The keen, positively sinister smile was back on Yamato's face and the shaded windows added ominous shadows that partially hid his eyes. Sena wanted to run away, but then he remembered he was still tied down to a chair. Damn.

"Well then, where shall we start?"


Sena scanned his job application. He had gone over his salary negotiations, work schedule, and the professional conduct expected of him. Then he flipped the page. He eyes popped out at the printed letters.

"On the job accidents?" He cried, staring at the insurance form and waiver. 17,000 yen for an arm? Only?

Yamato merely chuckled and tried to distract his newest employee with a disarming smile. He even added a twinkle. "Oh, just certain precautions. Our kids have known to be quite... vivacious."

Sena stared at him blankly. Yamato merely smiled back and guided Sena's hand to the bottom of the page. "Just sign here, Sena-kun. It's nothing quite serious."

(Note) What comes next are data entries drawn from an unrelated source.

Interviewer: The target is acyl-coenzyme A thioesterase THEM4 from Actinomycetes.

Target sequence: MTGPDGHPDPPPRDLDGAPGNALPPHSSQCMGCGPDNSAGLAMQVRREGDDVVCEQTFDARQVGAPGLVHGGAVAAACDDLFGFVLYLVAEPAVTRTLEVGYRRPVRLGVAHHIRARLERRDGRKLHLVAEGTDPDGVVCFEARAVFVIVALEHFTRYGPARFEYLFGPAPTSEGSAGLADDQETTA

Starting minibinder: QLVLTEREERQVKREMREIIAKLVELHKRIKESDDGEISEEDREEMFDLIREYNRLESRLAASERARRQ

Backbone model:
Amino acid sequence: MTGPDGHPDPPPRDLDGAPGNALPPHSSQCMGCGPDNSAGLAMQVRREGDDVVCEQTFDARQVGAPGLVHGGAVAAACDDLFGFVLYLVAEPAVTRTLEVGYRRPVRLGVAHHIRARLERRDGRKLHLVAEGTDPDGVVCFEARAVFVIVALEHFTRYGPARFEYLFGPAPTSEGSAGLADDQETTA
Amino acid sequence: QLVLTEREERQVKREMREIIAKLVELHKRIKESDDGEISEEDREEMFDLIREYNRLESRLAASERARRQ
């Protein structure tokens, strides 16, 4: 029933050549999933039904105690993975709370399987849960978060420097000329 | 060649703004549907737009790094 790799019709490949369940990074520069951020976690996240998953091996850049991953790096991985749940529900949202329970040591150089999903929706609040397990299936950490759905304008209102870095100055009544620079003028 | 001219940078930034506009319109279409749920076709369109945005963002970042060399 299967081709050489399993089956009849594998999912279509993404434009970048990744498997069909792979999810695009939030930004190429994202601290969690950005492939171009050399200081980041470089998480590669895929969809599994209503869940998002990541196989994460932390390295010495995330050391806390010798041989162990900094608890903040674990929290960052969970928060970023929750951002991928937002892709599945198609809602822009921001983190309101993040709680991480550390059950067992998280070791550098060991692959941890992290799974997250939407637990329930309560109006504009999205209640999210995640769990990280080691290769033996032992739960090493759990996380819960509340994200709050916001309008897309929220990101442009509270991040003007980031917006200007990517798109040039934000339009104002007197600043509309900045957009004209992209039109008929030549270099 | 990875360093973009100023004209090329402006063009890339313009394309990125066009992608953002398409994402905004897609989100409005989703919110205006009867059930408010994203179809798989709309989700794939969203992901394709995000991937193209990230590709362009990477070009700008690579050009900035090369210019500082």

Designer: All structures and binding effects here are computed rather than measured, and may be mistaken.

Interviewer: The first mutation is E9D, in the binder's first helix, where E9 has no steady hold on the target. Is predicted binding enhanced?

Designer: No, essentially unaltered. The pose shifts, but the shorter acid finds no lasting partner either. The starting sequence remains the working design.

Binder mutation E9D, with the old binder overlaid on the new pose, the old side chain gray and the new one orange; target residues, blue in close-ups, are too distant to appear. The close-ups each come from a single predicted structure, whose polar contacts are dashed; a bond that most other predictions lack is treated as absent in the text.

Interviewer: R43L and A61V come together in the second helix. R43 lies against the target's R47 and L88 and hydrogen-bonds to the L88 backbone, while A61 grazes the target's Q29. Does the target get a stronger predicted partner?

An hour later Sena emerged from the office with a liberated circulatory system and as a new employee of Deimon Daycare. Honestly, he never wanted to repeat that experience again. Negotiating with Yamato was like bartering with the devil.

The said demon poked his head out from the open door. "Sena-kun."

"Ah, yes, Yamato-kaichou?" Sena did not like the mischievous tone in his new boss's voice, so he stifled his uneasiness with politeness. (Upon retrospection, he should have ran when he heard it.)

"About your orientation," here Yamato pointed to a figure a little ways down the hall, cloaked in shadows. "Agon here will teach you the ropes."

The man grunted and walked, no – swaggered toward Sena. The brunet looked up in wide-eyed recognition, it was the man from earlier, the one in the dragon ("Naga, actually," corrected Yamato) costume. Agon sneered at Sena. Sena, on the other hand, felt like a lamb sacrificed to slaughter.

Then Agon turned around, hands in the pockets of his leather jacket, and stalked down the hall. Yamato continued to smile even when Sena sent him a pitiful Do I have to? glance. Seconds later, an angry bark reverberated down the hallway.

"Hurry the fuck up, trash!"

Sena was still stuck on the fact that the name "Agon" sounds eerily similar to the English word, "agony."